Your assignment:
Look through the listing for the word "antibody". Copy each line that has it.

Record excerpts:

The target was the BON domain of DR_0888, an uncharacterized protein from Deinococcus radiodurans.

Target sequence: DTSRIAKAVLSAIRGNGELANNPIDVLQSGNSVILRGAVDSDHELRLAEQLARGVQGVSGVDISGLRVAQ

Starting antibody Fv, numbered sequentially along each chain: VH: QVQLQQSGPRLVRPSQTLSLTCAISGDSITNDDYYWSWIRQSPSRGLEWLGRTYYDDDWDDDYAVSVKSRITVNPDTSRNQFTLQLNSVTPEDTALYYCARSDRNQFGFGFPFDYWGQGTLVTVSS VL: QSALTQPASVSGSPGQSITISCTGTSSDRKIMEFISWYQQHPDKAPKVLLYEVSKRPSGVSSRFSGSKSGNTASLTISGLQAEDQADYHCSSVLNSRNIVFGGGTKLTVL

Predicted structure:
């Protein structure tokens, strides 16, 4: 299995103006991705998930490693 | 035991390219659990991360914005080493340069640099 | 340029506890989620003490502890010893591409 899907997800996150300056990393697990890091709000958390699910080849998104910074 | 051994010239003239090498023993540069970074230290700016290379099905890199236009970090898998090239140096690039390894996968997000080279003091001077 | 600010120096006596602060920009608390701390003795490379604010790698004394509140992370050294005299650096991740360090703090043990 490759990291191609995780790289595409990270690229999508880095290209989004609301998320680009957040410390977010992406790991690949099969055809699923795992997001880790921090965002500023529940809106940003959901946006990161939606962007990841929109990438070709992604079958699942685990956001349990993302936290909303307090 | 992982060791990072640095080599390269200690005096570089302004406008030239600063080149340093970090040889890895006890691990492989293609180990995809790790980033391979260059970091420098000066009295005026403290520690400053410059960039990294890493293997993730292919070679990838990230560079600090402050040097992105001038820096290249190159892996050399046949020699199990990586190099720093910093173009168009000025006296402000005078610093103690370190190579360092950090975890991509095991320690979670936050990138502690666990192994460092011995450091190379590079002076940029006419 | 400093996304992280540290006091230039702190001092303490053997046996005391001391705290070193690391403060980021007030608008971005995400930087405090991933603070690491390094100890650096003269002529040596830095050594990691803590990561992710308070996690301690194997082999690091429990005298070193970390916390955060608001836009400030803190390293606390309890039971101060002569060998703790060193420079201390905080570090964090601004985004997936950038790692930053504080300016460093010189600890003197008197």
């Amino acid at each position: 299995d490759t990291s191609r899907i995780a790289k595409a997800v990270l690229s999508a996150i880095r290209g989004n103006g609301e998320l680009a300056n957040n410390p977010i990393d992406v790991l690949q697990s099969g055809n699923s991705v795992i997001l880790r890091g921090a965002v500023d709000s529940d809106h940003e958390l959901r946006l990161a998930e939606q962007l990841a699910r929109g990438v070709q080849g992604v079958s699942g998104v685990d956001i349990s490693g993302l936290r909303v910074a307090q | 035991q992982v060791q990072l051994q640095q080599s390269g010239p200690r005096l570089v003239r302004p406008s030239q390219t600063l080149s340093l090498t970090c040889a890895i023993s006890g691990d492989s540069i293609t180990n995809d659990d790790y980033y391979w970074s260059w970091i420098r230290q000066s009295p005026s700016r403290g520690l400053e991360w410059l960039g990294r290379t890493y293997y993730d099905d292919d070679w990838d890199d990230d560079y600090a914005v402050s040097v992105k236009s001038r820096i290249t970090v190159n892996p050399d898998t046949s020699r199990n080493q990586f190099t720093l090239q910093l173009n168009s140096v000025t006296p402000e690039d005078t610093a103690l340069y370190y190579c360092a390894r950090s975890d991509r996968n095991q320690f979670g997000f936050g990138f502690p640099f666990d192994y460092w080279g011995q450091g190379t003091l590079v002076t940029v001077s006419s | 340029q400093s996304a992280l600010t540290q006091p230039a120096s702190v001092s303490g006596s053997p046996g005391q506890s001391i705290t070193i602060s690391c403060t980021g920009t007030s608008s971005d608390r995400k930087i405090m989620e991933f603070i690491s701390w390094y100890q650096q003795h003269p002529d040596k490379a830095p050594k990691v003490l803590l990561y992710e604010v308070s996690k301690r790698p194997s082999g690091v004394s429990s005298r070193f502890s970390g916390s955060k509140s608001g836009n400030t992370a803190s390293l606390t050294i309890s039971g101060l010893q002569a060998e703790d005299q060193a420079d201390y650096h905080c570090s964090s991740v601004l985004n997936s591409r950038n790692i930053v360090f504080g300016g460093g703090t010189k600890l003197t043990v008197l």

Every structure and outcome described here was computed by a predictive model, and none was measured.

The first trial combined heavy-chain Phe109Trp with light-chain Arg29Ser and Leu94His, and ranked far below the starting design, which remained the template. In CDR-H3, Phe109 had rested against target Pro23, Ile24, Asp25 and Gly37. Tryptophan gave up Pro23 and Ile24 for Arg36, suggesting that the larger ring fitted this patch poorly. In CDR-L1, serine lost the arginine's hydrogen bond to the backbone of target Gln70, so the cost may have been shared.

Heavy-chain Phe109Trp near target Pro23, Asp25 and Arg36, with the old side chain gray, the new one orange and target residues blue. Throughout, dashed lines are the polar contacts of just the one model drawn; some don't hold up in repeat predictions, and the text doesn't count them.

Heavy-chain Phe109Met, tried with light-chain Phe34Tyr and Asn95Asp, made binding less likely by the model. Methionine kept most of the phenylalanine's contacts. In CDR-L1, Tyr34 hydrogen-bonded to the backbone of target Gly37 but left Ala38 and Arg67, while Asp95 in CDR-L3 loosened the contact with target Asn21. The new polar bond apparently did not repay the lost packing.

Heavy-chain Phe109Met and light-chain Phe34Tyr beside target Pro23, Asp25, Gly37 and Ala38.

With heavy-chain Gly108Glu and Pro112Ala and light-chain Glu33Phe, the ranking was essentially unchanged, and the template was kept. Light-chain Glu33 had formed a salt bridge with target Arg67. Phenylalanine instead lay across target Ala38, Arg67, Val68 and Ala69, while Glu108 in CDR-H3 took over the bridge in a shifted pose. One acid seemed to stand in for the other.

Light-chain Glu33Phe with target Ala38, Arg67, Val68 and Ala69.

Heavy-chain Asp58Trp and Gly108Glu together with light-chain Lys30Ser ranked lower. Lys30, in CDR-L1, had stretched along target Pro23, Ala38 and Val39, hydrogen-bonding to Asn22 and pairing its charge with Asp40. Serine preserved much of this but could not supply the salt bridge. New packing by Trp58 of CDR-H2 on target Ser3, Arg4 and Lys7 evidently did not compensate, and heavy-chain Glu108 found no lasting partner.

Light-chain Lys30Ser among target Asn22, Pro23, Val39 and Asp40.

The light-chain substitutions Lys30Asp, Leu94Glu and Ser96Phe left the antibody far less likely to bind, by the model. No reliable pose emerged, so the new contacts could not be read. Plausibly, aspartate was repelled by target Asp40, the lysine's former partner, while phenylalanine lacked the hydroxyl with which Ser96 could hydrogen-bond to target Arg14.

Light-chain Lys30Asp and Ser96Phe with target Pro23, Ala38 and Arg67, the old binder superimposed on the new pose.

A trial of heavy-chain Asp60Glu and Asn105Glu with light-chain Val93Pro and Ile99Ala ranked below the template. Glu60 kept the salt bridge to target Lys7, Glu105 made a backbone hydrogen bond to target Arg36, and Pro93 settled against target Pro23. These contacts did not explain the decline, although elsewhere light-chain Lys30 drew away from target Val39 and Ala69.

Completed exercise:
Starting antibody Fv, numbered sequentially along each chain: VH: QVQLQQSGPRLVRPSQTLSLTCAISGDSITNDDYYWSWIRQSPSRGLEWLGRTYYDDDWDDDYAVSVKSRITVNPDTSRNQFTLQLNSVTPEDTALYYCARSDRNQFGFGFPFDYWGQGTLVTVSS VL: QSALTQPASVSGSPGQSITISCTGTSSDRKIMEFISWYQQHPDKAPKVLLYEVSKRPSGVSSRFSGSKSGNTASLTISGLQAEDQADYHCSSVLNSRNIVFGGGTKLTVL
The light-chain substitutions Lys30Asp, Leu94Glu and Ser96Phe left the antibody far less likely to bind, by the model. No reliable pose emerged, so the new contacts could not be read. Plausibly, aspartate was repelled by target Asp40, the lysine's former partner, while phenylalanine lacked the hydroxyl with which Ser96 could hydrogen-bond to target Arg14.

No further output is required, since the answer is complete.